TO DO
Pull out every line in the data that has the string "earlier" in it.

TASK DATA
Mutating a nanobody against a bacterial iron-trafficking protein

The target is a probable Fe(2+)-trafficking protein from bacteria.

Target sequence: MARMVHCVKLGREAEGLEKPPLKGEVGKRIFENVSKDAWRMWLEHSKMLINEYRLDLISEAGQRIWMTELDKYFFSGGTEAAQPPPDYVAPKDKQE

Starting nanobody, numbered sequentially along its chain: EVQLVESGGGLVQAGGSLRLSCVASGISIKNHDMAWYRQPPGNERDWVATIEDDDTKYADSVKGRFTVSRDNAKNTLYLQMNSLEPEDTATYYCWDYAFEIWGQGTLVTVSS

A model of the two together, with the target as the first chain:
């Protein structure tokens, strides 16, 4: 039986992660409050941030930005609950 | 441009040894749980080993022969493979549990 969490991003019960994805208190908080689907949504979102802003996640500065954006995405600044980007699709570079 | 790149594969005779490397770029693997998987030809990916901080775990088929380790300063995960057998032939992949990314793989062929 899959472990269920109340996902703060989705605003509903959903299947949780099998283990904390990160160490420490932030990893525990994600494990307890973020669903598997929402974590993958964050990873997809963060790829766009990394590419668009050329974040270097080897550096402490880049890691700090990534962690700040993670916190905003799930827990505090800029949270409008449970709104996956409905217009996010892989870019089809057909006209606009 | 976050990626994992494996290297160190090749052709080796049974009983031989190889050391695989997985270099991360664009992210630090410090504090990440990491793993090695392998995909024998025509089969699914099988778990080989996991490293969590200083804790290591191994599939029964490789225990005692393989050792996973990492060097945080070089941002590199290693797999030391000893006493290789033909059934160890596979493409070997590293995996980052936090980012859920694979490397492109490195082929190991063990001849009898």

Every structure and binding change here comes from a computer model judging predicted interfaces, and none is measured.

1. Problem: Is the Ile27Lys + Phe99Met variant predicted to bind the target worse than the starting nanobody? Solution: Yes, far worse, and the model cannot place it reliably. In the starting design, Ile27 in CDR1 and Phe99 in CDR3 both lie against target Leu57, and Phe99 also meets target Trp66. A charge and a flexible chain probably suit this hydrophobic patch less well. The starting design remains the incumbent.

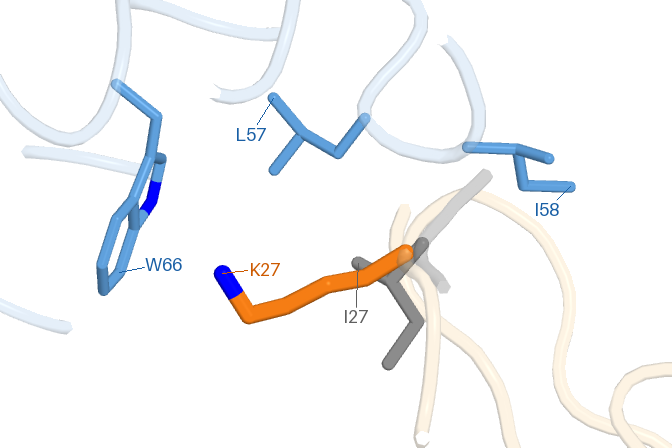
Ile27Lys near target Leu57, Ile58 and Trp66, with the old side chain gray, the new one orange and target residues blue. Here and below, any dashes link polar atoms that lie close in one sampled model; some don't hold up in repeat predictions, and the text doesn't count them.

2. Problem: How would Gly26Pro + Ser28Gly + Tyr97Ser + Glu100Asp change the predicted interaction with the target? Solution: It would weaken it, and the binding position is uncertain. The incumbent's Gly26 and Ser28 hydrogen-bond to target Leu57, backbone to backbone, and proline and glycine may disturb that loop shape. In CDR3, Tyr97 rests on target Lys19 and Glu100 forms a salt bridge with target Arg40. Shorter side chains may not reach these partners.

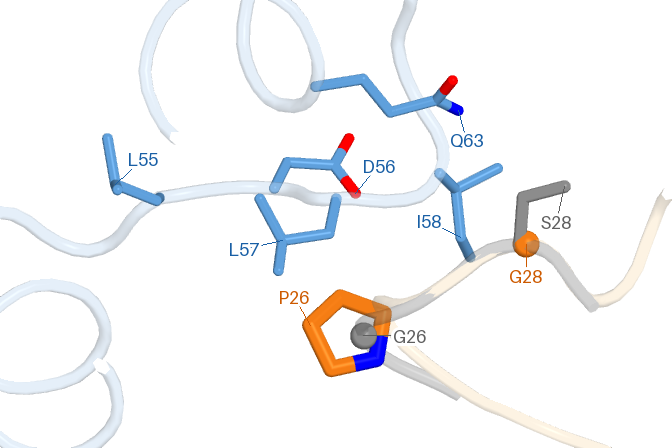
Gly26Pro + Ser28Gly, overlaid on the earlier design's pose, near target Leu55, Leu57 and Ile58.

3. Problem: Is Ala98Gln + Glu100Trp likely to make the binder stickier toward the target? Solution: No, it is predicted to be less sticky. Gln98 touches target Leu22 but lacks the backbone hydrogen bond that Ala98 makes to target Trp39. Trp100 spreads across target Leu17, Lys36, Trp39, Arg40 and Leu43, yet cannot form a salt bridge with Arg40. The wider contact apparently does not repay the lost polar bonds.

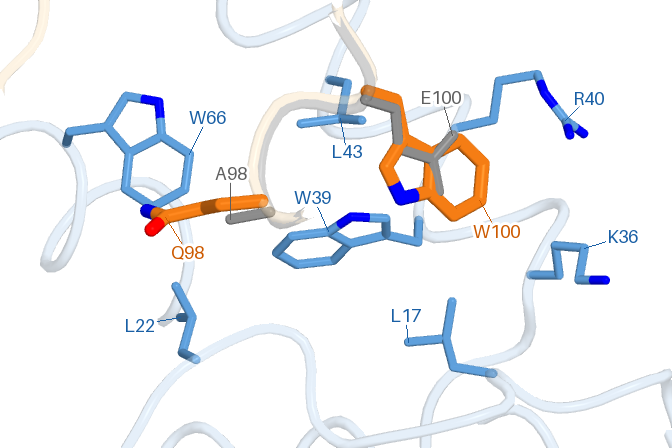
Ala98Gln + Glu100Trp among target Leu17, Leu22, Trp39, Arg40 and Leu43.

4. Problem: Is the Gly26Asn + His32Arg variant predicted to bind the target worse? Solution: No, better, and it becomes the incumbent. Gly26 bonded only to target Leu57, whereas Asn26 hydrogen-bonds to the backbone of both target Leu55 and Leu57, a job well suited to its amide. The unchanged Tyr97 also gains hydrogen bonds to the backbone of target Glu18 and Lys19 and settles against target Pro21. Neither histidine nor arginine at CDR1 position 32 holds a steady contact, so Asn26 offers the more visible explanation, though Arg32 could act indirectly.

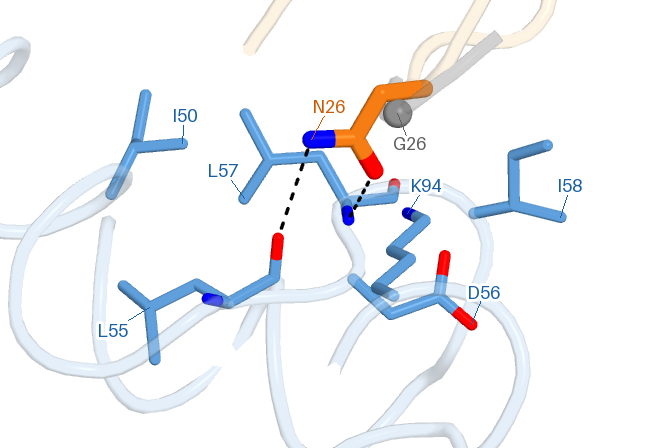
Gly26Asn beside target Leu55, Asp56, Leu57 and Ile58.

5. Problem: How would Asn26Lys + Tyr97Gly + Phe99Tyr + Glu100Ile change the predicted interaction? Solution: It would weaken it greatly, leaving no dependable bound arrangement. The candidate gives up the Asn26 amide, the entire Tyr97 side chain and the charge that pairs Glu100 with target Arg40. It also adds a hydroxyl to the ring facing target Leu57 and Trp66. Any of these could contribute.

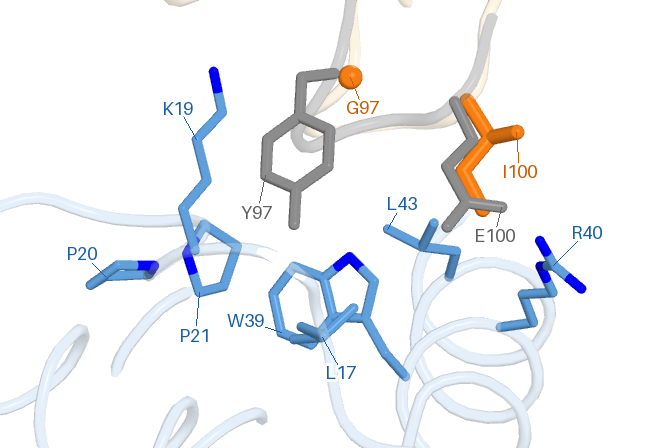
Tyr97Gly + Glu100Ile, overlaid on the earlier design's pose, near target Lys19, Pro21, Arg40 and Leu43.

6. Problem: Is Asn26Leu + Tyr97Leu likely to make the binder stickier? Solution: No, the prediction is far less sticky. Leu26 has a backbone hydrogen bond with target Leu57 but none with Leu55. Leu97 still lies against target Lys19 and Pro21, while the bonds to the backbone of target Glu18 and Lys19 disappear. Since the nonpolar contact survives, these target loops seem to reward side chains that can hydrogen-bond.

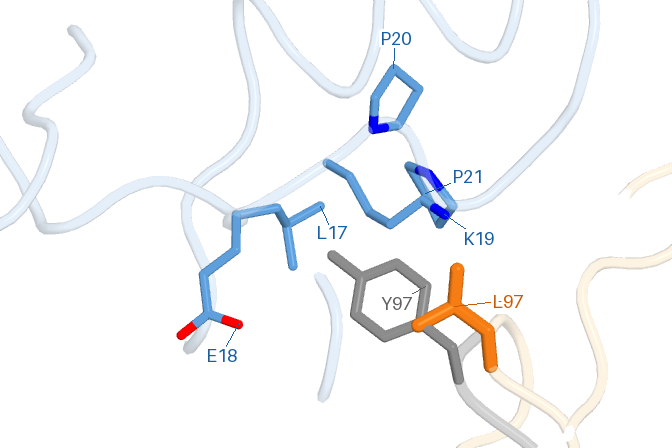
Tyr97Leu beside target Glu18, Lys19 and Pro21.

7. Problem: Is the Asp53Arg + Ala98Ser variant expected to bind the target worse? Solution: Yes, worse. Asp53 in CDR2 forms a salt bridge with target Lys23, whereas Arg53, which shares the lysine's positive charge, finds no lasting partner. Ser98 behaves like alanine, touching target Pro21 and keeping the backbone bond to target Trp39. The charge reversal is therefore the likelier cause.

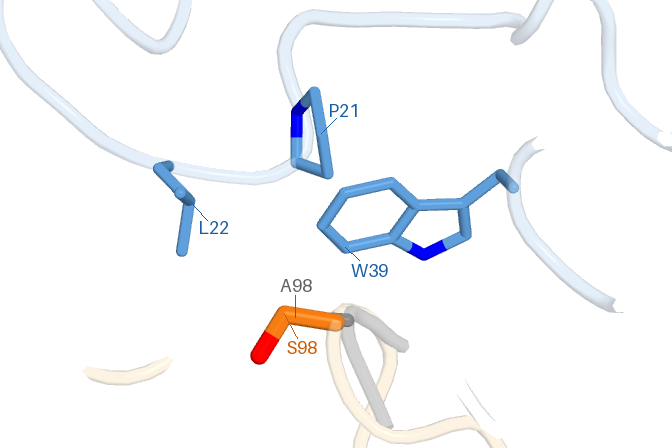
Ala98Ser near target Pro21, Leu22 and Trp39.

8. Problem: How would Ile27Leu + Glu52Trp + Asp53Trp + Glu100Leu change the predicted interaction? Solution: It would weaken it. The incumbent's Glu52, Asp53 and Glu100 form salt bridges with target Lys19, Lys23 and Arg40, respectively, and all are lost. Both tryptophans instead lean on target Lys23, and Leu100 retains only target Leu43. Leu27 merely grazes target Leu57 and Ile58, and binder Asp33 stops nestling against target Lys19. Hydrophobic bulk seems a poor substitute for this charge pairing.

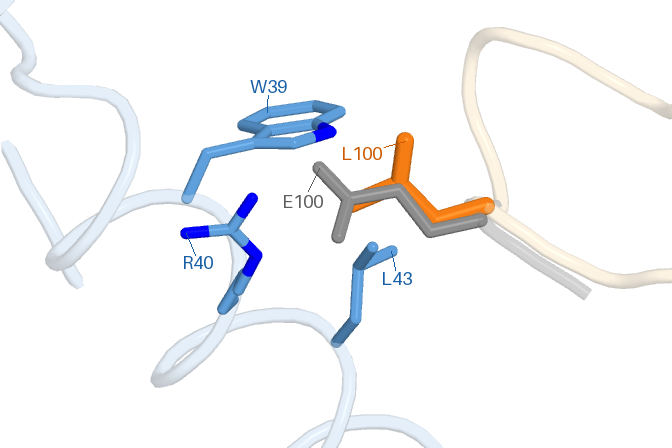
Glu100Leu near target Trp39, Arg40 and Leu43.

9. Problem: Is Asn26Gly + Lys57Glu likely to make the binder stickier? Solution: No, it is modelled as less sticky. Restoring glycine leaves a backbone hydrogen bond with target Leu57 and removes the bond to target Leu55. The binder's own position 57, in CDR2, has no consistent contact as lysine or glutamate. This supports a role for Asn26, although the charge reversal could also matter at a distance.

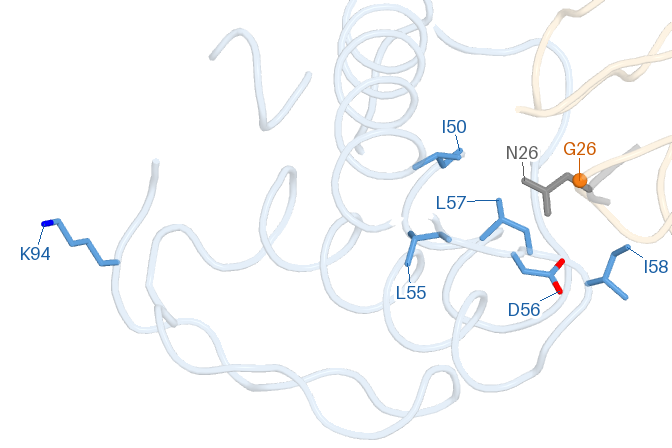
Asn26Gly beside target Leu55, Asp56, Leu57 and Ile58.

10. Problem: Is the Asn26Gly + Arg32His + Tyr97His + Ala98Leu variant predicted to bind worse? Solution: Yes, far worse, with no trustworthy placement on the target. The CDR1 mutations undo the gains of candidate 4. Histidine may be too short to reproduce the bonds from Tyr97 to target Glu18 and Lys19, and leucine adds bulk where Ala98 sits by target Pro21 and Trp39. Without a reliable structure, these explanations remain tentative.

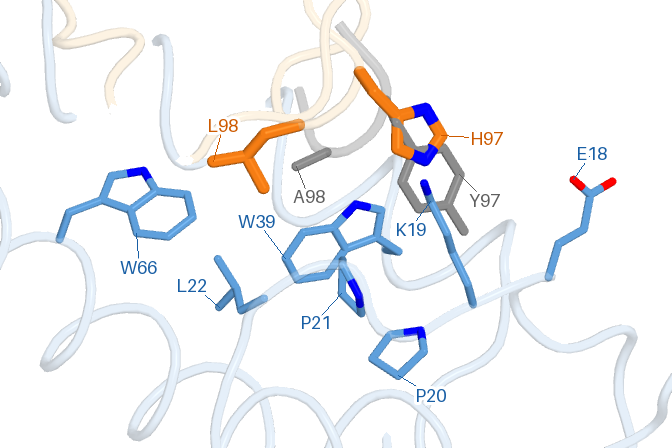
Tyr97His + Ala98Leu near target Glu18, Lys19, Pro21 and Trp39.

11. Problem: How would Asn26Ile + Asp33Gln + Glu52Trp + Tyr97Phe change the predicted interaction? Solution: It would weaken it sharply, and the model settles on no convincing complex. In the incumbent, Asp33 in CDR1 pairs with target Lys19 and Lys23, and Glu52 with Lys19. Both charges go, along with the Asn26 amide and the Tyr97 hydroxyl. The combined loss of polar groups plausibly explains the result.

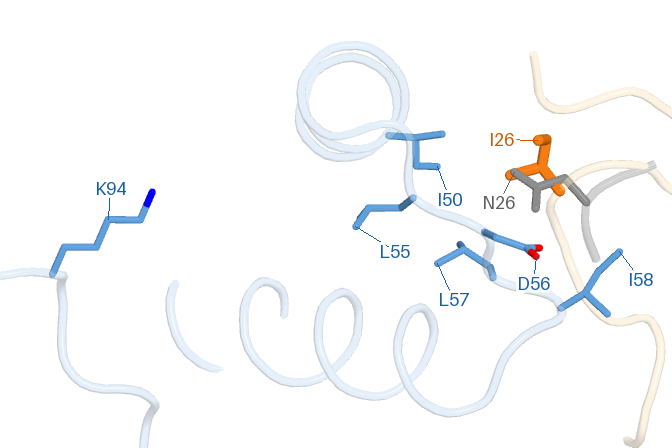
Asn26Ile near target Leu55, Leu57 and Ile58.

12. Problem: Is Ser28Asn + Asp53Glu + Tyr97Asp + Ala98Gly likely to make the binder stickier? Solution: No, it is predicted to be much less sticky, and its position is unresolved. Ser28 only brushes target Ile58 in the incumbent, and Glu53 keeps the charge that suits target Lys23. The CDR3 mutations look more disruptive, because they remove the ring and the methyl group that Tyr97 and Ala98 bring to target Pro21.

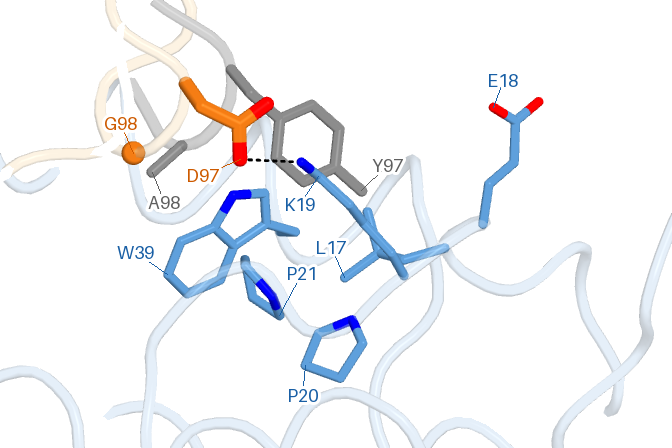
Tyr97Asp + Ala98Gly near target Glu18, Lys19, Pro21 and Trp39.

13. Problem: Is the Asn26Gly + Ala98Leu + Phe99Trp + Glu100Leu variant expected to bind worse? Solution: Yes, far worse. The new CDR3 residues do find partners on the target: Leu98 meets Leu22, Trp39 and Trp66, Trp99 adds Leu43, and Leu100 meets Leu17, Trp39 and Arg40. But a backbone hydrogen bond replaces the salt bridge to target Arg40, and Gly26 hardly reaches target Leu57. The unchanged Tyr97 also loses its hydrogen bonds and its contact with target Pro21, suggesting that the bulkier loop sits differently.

SOLUTION TO THIS EXERCISE
Gly26Pro + Ser28Gly, overlaid on the earlier design's pose, near target Leu55, Leu57 and Ile58.
Tyr97Gly + Glu100Ile, overlaid on the earlier design's pose, near target Lys19, Pro21, Arg40 and Leu43.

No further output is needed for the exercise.